Vor viereinhalb Jahren hatten die fünf Unterzeichner das Projekt Rhein Fire ins Leben gerufen - mit dem Ziel, "eine Organisation aufzubauen, wie wir sie uns in unserer aktiven Zeit immer gewünscht hätten", heißt es in der Erklärung.
Werte wie Professionalität, Fairness und echte Leidenschaft für den Sport hätten von Beginn an im Mittelpunkt gestanden. Wirtschaftlicher Gewinn sei dabei nie der Antrieb gewesen, sondern die Förderung des Sports und der Aufbau eines professionellen Football-Teams für die Fans in Nordrhein-Westfalen.
Mit dieser Philosophie entwickelte sich Rhein Fire zwischen 2022 und 2024 zu einer der erfolgreichsten Marken im europäischen American Football, gekrönt durch die Meisterschaften 2023 und 2024.
Wie die Gesellschafter erklären, habe sich die Situation seit Oktober 2024 grundlegend verändert. Durch neue Mehrheitsverhältnisse in der Betreibergesellschaft hätten sie keinen Einfluss mehr auf die strategische Ausrichtung.
"In der Folge sind eigene, auch monetäre Interessen einzelner Mitgesellschafter in den Vordergrund getreten", heißt es in der Mitteilung. Zudem habe sich der Umgang innerhalb der Organisation deutlich gewandelt - "weg von den Werten, die für uns von Beginn an Grundlage des Projekts waren."
Zu den Folgen zählen laut Erklärung mehrere personelle Veränderungen: Ticketing-Manager Marc Nantke, Sportdirektor Max Paatz und Head Coach Jim Tomsula hätten die Organisation bereits verlassen.

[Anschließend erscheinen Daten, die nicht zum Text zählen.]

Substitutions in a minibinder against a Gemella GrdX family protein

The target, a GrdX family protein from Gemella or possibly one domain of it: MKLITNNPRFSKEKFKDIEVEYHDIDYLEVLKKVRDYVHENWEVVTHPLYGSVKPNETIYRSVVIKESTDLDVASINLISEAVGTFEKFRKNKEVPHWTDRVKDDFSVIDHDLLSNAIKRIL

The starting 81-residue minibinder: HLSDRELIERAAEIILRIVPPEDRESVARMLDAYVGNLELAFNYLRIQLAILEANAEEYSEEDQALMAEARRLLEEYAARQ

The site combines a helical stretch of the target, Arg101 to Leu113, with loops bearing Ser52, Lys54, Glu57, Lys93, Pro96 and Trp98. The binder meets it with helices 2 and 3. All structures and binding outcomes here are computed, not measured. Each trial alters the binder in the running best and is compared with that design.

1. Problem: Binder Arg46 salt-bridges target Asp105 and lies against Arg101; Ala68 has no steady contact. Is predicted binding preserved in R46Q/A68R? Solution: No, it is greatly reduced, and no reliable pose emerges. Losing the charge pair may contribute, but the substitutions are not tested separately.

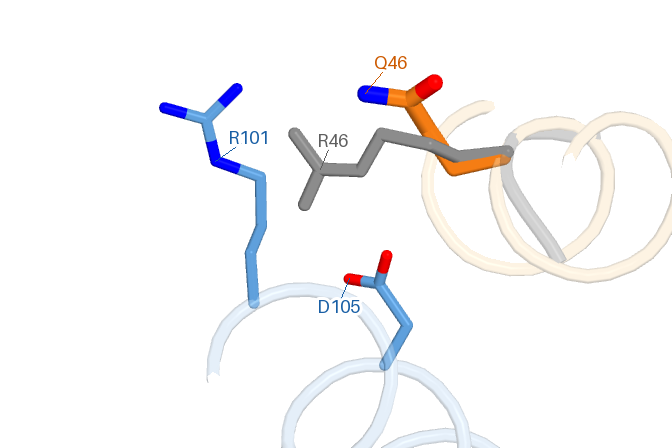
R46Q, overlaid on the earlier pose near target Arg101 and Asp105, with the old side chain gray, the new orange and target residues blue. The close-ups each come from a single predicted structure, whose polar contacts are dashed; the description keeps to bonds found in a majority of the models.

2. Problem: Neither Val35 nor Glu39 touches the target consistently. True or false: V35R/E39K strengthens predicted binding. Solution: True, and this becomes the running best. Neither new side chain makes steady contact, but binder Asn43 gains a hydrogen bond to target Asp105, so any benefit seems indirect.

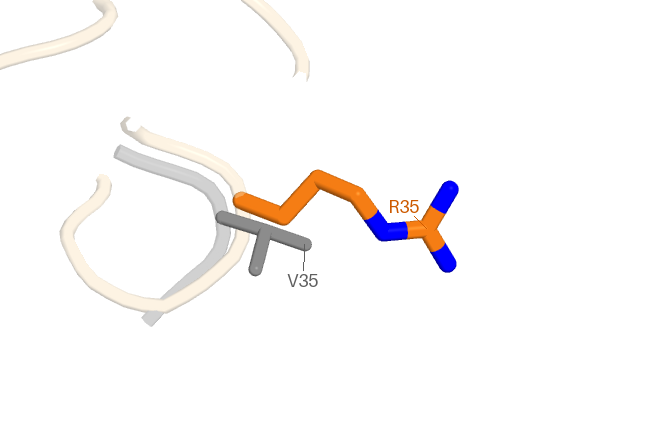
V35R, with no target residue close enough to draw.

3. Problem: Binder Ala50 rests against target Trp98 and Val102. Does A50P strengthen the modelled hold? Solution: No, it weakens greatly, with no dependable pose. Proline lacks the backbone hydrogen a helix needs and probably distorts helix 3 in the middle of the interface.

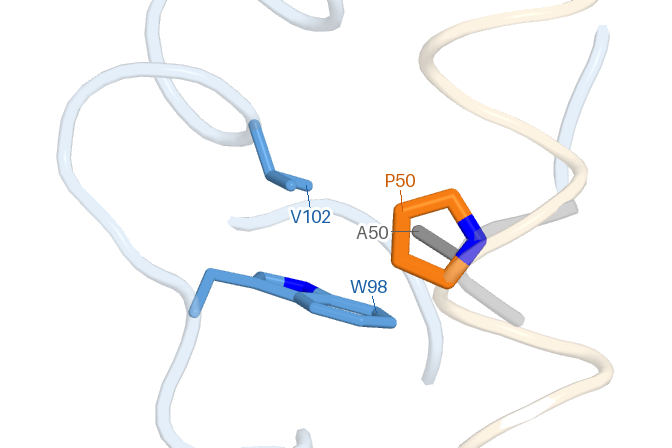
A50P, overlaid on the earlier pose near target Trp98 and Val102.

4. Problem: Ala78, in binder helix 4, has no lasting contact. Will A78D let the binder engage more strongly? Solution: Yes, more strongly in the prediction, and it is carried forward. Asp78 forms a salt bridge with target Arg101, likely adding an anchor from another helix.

Besonders kritisch äußern sich die Gründer über die Abkehr vom Namen und der Marke "Rhein Fire". Diese Entscheidung sei "kampflos" gefallen und widerspreche der Geschichte und Identität des Projekts. Für viele Fans und Wegbegleiter sei "Rhein Fire" mehr als ein Markenname gewesen, nämlich ein Symbol für Zusammenhalt und Erfolg.
Trotz der klaren Distanzierung bedanken sich die Unterzeichner ausdrücklich bei Fans, Partnern, Cheerleadern, Mitarbeitenden und Staff für ihre jahrelange Unterstützung. "Rhein Fire war für uns immer mehr als ein Team. Es war eine Familie."
Sie kündigten dennoch an, Gesellschafter zu bleiben und sich auch künftig im American Football engagieren zu wollen - "für die Werte, die diesen Sport ausmachen, und für die Menschen, die ihn leben."